1/25/2012

Helping oneself, helping others?

"Code Blue"
written and directed by Urszula Antoniak


Code Blue is another film I recently did not get. Probably due to my own limitations. Anyway, with all respect to technical accomplishments, the film's view of the world is so weird that to connect with me it would need to have a bridge of some sort. I did not find such a connection on the screen, or in between the shots. The moodiness and the mastery of the sound design and the visuals are indeed convincing but then there is a story itself and the characters that override the achievements of the filmic background.

Instead of going further into the world of the characters, everything seems to be designed to be weird, to upstage extremes found in other movies (the director talks about the rape scene in The Irreversible - that’s one of my favorite movies ever) as the orientation point for a brutal encounter depicted in her film.
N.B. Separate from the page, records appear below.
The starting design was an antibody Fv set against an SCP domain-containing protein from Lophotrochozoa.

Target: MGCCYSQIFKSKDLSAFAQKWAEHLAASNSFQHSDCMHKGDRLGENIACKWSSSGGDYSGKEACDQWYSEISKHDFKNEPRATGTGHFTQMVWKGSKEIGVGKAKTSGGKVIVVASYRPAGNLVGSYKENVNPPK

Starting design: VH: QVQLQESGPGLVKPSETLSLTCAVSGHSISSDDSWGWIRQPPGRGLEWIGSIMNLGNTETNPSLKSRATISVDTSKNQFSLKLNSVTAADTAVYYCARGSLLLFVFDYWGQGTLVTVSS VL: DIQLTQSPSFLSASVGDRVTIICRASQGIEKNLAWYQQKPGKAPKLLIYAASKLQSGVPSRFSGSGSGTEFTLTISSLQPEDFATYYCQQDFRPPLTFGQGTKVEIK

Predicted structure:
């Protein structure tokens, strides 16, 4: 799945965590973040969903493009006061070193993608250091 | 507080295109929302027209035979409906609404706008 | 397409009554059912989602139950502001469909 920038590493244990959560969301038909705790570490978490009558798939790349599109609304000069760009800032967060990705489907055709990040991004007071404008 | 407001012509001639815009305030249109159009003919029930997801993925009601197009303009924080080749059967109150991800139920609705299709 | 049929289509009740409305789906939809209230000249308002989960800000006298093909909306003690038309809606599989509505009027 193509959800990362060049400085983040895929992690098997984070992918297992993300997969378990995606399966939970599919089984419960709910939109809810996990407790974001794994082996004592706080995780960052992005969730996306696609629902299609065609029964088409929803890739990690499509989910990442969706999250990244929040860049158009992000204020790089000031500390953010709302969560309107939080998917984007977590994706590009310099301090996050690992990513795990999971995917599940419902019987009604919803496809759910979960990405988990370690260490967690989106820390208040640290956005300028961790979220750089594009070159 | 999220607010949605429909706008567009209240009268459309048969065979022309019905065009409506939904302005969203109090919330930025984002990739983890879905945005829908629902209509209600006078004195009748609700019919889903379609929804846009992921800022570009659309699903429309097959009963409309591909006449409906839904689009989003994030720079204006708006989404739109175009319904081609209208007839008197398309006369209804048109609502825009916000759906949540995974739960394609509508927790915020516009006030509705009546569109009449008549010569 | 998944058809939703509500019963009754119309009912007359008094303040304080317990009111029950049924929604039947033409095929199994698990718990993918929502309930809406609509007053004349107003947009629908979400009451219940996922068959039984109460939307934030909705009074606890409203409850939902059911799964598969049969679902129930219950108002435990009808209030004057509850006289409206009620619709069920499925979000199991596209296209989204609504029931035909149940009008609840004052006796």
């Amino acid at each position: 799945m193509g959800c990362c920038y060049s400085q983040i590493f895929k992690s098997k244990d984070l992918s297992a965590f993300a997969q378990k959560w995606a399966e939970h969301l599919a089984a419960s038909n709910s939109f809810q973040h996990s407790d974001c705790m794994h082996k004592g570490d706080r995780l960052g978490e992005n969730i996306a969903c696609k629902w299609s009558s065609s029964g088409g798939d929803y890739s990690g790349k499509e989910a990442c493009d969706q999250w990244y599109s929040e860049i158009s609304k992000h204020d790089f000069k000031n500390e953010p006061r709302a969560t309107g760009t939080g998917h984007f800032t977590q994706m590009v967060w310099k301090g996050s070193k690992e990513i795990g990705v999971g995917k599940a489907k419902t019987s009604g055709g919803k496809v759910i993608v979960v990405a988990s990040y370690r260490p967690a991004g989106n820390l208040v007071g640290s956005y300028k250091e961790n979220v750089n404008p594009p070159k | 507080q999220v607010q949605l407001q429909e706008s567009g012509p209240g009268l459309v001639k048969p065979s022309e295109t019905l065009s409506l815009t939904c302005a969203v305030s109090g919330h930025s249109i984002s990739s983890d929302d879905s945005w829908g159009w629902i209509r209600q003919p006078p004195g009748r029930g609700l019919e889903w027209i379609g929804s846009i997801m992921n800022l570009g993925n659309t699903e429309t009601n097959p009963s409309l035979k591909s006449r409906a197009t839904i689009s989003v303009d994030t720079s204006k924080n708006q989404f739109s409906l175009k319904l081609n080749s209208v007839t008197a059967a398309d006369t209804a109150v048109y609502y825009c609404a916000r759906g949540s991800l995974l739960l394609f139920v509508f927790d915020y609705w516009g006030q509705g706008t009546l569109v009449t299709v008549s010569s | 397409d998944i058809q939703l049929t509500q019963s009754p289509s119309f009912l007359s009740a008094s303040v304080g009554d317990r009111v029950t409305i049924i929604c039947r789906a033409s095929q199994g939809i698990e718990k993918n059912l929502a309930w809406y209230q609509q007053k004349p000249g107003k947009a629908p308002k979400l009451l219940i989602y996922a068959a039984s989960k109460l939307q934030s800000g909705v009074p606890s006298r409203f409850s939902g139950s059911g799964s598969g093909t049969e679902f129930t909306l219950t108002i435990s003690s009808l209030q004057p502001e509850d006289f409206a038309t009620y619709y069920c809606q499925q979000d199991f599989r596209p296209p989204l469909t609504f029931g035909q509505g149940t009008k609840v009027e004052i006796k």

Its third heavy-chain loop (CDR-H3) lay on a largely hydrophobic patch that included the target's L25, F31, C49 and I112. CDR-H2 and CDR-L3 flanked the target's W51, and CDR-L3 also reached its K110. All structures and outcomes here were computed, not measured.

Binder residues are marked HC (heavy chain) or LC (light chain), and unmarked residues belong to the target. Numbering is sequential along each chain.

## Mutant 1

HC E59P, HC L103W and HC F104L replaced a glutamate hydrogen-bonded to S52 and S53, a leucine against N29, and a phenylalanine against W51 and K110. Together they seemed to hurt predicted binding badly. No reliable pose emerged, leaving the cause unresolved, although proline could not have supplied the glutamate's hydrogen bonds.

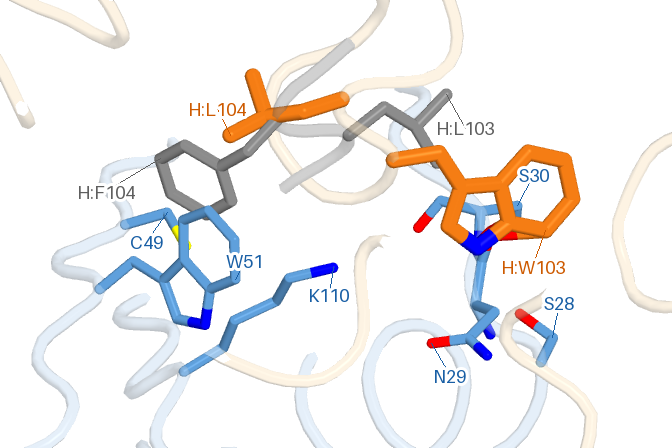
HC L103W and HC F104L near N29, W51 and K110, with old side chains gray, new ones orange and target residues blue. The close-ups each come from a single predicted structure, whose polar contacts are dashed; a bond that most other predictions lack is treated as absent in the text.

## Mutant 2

Regardless if the director wants to oppose it or follow, it paints her references. She gets trapped in the viscous circle of trying to upstage the shocking that has already been done before.

When Lars von Triers, one of the co-producers of the film, enters the unusual, the dark and the disturbing the results usually reach out from the screen with some understanding and empathy. Urszula Antoniak just screams (in a soft voice) and multiplies the unbearable for the hell of it.

The tragic personal departure point for her film is indeed heart breaking but I am not sure if she has managed to make her despair universal. As it is the film only oozes coldness, death and separation.

In one of the interviews (with Ola Więcka in Wysokie Obcasy from the 21 of January) Antoniak elaborating on the fact that there is very little dialogue in the film says:

“People seldom use language to say something. Of course language can be used to express emotions, to share them but more often it serves to lie about reality. Language is a tool for hiding things, for showing oneself in a better light, it leads to a theater of the word. That’s why on the screen I am more interested in body language.”

Studying the film with such a perspective will most likely reveal its deeper layers.